Pix, what happened? Did I skim over details?
So in terms of what happened to me, the middle school director put together a Bollywood dance class this morning as a professional development tool. She brought in an awesome instructor and ran three sessions -- 45 minutes of dance, and then 15 minutes of discussion about the teaching methodologies the dance instructor employed and how those could translate to an active, engaged, and student-centered classroom. Brilliant, actually, and tons of fun. So I was jumping around and attempting the moves and having a grand ol' time when -- about 20 minutes in -- I thrust my right hip forward and felt a searing pain. I spent about 30 second trying to dance it off before realizing it wasn't going to go away and was, in fact, getting progressively worse. I stepped off to the side and (to my horror) burst into tears, which I then attempted to hide by "dashing" (okay, limping) out of the room. Long story short, I got sent to the local clinic with a workman's comp claim and was tentatively diagnosed with a hip strain; the doc is going to do x-rays and possibly an MRI on Friday once the internal swelling has subsided to find out the extent of the damage. I've been ordered to bed, ice, and muscle relaxers for the rest of today and he -- very reluctantly -- gave me permission to go into school for half days tomorrow and Friday so I don't miss all the orientations. I'm on crutches temporarily to keep the pressure off the hip, which hurts like the devil all the time but REALLY FREAKING HURTS when I put put my weight on it. Omnis, they are traditional ones, but they're the right height (not under armpits) and have padding to alleviate the pain. What's hardest for me about crutches is actually that my wrists have tendonitis/carpal tunnel issues, so putting pressure on them isn't fun. but whatever. I'll be okay.
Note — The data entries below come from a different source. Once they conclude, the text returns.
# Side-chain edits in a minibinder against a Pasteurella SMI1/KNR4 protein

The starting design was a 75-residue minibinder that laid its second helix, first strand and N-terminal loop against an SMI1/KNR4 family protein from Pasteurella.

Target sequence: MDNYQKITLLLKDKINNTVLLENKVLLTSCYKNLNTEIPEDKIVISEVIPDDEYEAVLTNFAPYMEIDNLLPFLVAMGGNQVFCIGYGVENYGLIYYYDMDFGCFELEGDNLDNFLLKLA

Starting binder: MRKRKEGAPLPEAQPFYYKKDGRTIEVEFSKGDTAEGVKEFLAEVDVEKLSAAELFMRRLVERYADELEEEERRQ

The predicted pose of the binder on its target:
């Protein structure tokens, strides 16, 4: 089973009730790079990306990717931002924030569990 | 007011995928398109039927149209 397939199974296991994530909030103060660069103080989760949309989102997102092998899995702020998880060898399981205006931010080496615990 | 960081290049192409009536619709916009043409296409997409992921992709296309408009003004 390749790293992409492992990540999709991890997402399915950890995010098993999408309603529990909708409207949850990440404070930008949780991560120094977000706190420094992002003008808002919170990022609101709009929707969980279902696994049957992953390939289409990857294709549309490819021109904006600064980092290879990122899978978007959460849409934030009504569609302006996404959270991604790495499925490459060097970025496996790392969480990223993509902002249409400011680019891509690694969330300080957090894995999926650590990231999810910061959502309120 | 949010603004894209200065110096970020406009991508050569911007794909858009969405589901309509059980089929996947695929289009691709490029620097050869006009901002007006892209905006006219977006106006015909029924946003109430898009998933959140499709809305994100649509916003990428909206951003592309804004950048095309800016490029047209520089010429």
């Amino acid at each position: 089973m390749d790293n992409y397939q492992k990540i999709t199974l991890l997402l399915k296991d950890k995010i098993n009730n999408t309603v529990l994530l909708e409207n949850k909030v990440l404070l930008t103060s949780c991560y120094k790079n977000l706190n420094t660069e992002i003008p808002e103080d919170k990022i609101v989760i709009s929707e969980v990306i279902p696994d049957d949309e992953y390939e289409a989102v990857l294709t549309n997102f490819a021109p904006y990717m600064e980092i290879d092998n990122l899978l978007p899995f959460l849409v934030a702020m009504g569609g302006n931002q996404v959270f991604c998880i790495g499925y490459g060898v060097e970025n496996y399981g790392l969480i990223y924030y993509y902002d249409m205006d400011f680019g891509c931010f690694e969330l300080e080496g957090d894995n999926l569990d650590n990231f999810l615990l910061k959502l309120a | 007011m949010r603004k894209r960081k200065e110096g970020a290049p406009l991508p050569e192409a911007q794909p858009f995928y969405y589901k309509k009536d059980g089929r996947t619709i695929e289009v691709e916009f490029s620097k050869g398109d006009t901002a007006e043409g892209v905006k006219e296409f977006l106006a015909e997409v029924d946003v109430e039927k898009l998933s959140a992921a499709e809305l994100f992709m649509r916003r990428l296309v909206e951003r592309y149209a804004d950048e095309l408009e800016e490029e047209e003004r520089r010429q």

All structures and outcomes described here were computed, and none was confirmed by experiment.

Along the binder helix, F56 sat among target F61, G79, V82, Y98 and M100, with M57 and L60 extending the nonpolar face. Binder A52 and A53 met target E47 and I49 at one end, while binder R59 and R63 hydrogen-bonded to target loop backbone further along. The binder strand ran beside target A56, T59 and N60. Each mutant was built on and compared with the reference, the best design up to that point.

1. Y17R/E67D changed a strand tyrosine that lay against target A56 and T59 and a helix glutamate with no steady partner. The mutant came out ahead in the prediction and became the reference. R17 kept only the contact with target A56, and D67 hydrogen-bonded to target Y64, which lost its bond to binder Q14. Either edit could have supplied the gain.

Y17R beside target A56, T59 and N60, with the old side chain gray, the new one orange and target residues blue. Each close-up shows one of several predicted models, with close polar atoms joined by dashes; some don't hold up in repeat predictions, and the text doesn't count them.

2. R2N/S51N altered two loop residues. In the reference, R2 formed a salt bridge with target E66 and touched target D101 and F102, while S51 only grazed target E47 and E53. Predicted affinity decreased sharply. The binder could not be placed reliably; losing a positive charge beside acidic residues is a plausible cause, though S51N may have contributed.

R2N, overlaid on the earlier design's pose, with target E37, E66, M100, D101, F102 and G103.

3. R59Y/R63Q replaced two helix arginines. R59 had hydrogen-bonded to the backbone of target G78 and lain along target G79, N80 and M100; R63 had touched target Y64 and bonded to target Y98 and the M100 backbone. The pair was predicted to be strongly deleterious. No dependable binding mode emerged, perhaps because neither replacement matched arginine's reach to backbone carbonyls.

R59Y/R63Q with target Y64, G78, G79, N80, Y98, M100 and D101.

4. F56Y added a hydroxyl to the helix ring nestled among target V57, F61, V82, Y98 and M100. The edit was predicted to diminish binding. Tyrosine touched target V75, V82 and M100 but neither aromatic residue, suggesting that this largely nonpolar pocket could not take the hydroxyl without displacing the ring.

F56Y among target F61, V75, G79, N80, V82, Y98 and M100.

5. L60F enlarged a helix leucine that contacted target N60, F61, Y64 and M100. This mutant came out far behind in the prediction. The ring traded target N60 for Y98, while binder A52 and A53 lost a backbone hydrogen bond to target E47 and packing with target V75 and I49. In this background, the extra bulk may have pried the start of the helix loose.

Today was the first day I was supposed to have from 11-5 to work in my room, so this setback is scary as hell. I'm going to have to go into orientation tomorrow without a lot prepared and will stay at school later than the doctor wants to make sure I'm somewhat prepared for the middle school day (I have to teach 30 minute intro classes to my 6th graders) on Friday. First day of classes for real is Monday. I'm trying not to panic about that.
Sorry, that was overly long. It's been a day. I find the context of the accident hilarious but the timing is terrible.